I found my way alone through education, secondary and higher, with no help or guidance from my parents. I went to clubs and discos and saw bands more or less as soon as I was old enough to, on my own mostly, without a gang to hang out with, again without much concern from my parents.

I was like the girl in the Beatles song "she's leaving home after living alone for so many years". I've only recently realised I've been on my own all my fucking life.

I did these things despite the idleness of my parents.

But it was always a struggle. And the struggle was against two inner feelings - that whatever I did, it would come to nothing, it would not work, and that whatever I did, it had to be done thoroughly and perfectly or it wasn't good enough, feelings my father had oppressed into me since I was a small child.

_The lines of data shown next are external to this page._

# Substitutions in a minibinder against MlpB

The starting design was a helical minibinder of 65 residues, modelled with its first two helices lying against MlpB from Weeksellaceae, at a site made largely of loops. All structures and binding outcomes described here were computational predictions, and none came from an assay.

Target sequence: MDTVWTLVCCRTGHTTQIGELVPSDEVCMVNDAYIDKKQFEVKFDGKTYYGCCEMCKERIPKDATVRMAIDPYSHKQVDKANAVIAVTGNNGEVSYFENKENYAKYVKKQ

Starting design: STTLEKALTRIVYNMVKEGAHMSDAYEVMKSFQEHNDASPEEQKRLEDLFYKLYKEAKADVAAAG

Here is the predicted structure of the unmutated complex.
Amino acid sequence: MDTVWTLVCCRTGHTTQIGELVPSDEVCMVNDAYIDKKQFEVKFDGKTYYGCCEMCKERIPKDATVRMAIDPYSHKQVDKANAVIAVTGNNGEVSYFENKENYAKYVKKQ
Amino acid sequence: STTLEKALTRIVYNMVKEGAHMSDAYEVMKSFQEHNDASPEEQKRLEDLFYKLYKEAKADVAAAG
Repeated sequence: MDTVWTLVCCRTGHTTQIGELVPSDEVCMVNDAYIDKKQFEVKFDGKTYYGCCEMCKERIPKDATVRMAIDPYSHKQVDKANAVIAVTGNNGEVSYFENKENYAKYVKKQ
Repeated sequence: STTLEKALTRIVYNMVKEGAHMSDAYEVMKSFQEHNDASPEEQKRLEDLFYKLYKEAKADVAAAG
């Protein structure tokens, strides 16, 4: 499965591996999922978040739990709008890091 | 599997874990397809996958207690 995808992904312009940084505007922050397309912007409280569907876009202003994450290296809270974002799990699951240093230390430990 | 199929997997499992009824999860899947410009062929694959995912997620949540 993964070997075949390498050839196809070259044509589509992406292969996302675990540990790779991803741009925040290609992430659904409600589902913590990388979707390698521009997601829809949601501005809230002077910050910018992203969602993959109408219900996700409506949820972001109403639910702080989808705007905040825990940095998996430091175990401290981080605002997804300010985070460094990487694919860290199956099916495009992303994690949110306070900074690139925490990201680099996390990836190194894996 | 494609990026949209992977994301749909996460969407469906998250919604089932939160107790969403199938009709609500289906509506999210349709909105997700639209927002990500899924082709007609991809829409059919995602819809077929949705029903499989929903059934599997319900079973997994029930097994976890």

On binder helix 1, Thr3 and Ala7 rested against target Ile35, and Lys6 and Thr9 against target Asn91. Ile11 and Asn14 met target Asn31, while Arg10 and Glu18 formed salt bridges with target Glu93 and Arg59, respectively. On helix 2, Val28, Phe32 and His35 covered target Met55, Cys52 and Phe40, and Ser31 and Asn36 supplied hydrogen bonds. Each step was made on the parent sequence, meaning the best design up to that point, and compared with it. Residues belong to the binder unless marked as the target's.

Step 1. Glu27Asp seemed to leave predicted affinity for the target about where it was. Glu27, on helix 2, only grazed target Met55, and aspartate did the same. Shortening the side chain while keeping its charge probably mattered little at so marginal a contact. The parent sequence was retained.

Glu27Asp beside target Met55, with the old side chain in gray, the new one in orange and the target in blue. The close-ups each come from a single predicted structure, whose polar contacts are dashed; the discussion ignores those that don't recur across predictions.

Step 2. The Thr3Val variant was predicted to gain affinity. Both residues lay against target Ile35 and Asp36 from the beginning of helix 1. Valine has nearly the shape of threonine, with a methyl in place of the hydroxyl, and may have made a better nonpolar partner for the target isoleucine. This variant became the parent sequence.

I've written about this elsewhere so I'll say no more about it here.

So, I have remembered that I once did have the same desire to leave home, to go places, to have fun, that most people have, but it was squashed by a long indoctrination into negativity and unrealistic perfectionism.

I was shocked to read that line of Derren Brown's about naturally feeling good, feeling confident in a situation. It struck me powerfully that some people must be confident as a default, that they can have what they want, and if they're rebuffed or set back, it's temporary and they'll get it next go.

And most other people must feel like that sometimes.

I've been cornered into a narrow dark place where I feel that confidence never. I'm going to have to fabricate using whatever I can, otherwise I'm stuck here.

So back to Derren Brown's "Do or don't do".

I'm starting very late in life, from a position of disadvantage and poor health, and I'm still so afraid, but this is the only place I can start from. I now know what I should have done when I was 18 or even 30 again, but I'm not 18, I'm 51 in a couple of months.

Given that I must start to do, what are the things I do? What do I want to do?